● PROVIDED DATA
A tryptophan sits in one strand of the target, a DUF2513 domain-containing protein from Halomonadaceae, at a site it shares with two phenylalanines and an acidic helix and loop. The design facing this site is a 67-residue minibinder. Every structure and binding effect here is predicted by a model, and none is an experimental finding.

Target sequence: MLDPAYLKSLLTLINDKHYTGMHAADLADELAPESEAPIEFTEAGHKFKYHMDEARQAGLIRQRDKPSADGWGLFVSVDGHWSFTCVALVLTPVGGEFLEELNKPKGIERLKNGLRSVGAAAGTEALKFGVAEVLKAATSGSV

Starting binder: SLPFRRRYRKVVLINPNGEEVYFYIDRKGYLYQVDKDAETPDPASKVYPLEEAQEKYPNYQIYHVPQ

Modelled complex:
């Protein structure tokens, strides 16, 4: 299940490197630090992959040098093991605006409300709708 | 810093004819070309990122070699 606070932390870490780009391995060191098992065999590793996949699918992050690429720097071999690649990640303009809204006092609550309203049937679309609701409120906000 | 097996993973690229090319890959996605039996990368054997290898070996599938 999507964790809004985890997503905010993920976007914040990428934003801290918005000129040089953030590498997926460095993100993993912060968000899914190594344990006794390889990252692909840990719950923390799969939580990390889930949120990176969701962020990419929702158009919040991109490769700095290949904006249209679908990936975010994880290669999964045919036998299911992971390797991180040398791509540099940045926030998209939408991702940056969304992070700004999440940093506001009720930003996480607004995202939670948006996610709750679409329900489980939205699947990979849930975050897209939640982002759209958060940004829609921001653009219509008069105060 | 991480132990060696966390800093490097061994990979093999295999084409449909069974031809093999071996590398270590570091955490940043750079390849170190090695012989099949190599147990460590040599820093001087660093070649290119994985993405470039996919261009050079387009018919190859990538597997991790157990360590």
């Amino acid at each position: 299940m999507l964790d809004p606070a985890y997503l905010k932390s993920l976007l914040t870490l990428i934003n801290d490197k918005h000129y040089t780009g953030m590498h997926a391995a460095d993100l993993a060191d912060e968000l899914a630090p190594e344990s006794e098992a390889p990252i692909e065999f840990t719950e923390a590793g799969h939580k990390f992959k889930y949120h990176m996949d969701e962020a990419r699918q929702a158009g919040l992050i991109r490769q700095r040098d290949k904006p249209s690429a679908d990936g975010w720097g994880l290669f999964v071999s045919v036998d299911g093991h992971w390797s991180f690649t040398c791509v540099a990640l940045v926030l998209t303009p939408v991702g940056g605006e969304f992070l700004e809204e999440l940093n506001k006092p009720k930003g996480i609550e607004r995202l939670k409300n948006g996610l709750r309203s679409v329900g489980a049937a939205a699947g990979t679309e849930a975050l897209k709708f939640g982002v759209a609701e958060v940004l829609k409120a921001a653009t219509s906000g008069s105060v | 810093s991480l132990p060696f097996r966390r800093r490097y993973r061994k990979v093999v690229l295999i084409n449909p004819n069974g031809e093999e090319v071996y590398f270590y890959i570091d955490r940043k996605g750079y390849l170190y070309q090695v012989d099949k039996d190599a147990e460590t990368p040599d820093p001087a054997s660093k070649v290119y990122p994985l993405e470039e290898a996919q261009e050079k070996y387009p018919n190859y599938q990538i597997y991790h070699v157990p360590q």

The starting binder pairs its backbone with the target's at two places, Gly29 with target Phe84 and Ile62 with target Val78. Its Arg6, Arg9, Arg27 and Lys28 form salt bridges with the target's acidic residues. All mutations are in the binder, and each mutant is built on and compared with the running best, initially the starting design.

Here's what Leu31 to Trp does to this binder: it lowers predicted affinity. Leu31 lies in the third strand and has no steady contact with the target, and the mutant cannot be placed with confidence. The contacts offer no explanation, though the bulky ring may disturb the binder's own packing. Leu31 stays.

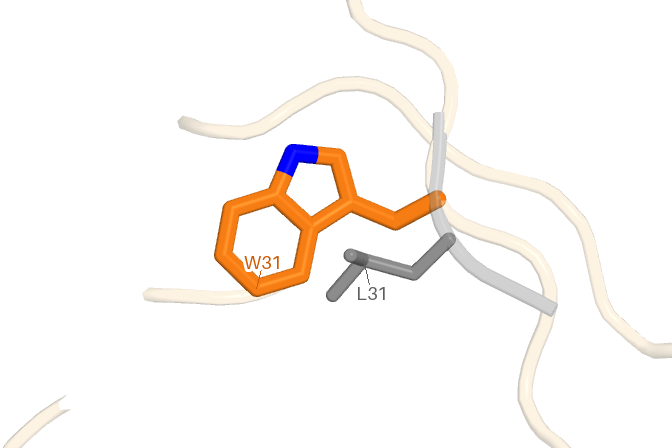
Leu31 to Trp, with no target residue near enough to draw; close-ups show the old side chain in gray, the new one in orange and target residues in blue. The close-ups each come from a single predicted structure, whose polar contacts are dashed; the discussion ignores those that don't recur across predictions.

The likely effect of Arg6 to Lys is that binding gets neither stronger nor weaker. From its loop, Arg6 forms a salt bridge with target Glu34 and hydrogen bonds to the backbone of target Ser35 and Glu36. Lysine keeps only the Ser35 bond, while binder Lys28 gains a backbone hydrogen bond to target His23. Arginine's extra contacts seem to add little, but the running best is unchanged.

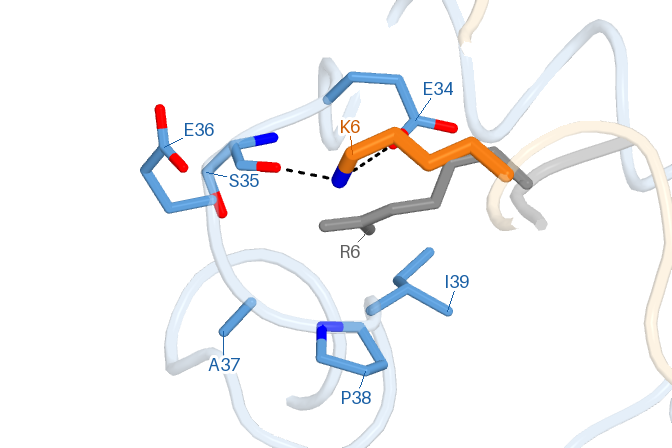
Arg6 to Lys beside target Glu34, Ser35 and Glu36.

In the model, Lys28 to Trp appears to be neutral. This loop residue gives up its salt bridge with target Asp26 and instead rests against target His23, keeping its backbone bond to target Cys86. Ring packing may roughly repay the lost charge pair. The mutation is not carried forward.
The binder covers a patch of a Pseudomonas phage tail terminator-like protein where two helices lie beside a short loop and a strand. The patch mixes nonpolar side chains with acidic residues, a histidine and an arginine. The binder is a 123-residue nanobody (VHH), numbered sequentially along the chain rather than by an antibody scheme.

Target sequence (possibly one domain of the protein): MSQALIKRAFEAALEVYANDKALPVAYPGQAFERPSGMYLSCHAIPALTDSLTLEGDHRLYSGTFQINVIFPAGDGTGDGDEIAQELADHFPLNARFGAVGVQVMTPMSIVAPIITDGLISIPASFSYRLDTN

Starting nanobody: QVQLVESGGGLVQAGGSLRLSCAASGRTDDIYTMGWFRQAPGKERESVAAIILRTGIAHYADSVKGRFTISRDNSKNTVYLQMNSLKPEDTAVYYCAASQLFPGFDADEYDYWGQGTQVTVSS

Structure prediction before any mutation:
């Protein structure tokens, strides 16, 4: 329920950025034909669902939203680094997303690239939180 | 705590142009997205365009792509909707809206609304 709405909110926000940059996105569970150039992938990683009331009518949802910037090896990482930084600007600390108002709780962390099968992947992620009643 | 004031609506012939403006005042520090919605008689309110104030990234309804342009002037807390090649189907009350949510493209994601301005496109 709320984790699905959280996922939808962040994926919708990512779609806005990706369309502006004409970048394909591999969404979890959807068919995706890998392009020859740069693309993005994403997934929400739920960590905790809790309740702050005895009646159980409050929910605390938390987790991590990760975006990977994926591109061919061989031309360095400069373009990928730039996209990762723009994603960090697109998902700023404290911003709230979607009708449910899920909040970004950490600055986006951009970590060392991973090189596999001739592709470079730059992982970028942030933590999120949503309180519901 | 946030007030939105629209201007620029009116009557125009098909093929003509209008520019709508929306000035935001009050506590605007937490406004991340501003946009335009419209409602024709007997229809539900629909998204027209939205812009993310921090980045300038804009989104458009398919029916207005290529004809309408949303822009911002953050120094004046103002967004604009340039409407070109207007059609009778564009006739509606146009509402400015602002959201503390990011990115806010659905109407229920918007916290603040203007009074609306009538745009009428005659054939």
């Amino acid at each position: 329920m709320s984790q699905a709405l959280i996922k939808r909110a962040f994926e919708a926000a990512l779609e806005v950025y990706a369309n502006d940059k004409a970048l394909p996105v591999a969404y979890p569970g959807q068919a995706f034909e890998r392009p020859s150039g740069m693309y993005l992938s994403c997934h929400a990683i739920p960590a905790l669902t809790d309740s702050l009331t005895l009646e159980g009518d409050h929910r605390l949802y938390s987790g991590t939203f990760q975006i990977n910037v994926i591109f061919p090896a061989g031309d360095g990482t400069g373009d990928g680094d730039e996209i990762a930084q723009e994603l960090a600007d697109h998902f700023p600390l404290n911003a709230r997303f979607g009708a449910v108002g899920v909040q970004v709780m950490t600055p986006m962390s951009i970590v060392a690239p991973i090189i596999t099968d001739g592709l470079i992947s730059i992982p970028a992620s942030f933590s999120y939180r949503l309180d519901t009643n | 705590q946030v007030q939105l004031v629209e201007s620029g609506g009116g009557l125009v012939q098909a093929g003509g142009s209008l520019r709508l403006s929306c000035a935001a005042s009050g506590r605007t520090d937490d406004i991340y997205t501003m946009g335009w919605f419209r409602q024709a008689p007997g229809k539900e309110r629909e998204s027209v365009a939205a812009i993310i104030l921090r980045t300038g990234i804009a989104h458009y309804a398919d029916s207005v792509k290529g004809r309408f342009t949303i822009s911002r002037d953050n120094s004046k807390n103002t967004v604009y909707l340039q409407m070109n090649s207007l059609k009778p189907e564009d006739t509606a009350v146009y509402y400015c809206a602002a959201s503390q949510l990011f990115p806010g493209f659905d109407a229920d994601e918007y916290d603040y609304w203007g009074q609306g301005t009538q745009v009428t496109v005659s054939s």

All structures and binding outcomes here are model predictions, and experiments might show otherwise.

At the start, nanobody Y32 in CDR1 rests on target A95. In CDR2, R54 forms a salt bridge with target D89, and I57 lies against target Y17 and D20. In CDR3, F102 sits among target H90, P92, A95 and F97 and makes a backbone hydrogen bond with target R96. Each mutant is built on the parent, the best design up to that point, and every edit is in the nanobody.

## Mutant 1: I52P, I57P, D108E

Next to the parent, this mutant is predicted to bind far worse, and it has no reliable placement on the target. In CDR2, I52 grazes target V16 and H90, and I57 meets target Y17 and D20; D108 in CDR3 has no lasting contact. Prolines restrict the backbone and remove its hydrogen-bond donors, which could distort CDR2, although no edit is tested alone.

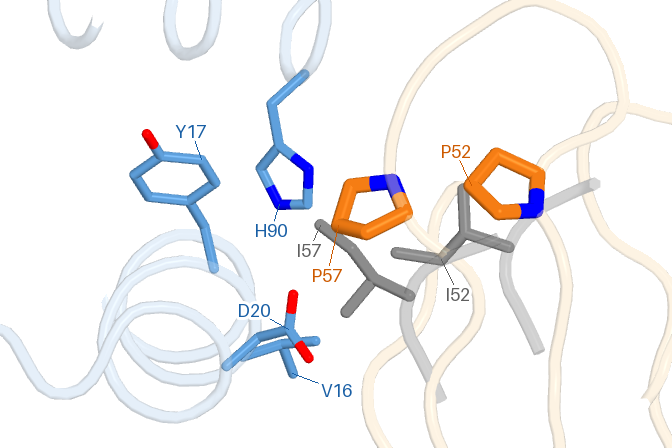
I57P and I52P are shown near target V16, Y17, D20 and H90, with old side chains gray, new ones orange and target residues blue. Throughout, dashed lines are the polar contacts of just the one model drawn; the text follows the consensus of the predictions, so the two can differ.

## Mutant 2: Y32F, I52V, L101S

● EXERCISE GOAL
Your answer should consist of the lines of the listing that contain "near", copied as they stand.

● ANSWER TO THE PROBLEM
Leu31 to Trp, with no target residue near enough to draw; close-ups show the old side chain in gray, the new one in orange and target residues in blue. The close-ups each come from a single predicted structure, whose polar contacts are dashed; the discussion ignores those that don't recur across predictions.
I57P and I52P are shown near target V16, Y17, D20 and H90, with old side chains gray, new ones orange and target residues blue. Throughout, dashed lines are the polar contacts of just the one model drawn; the text follows the consensus of the predictions, so the two can differ.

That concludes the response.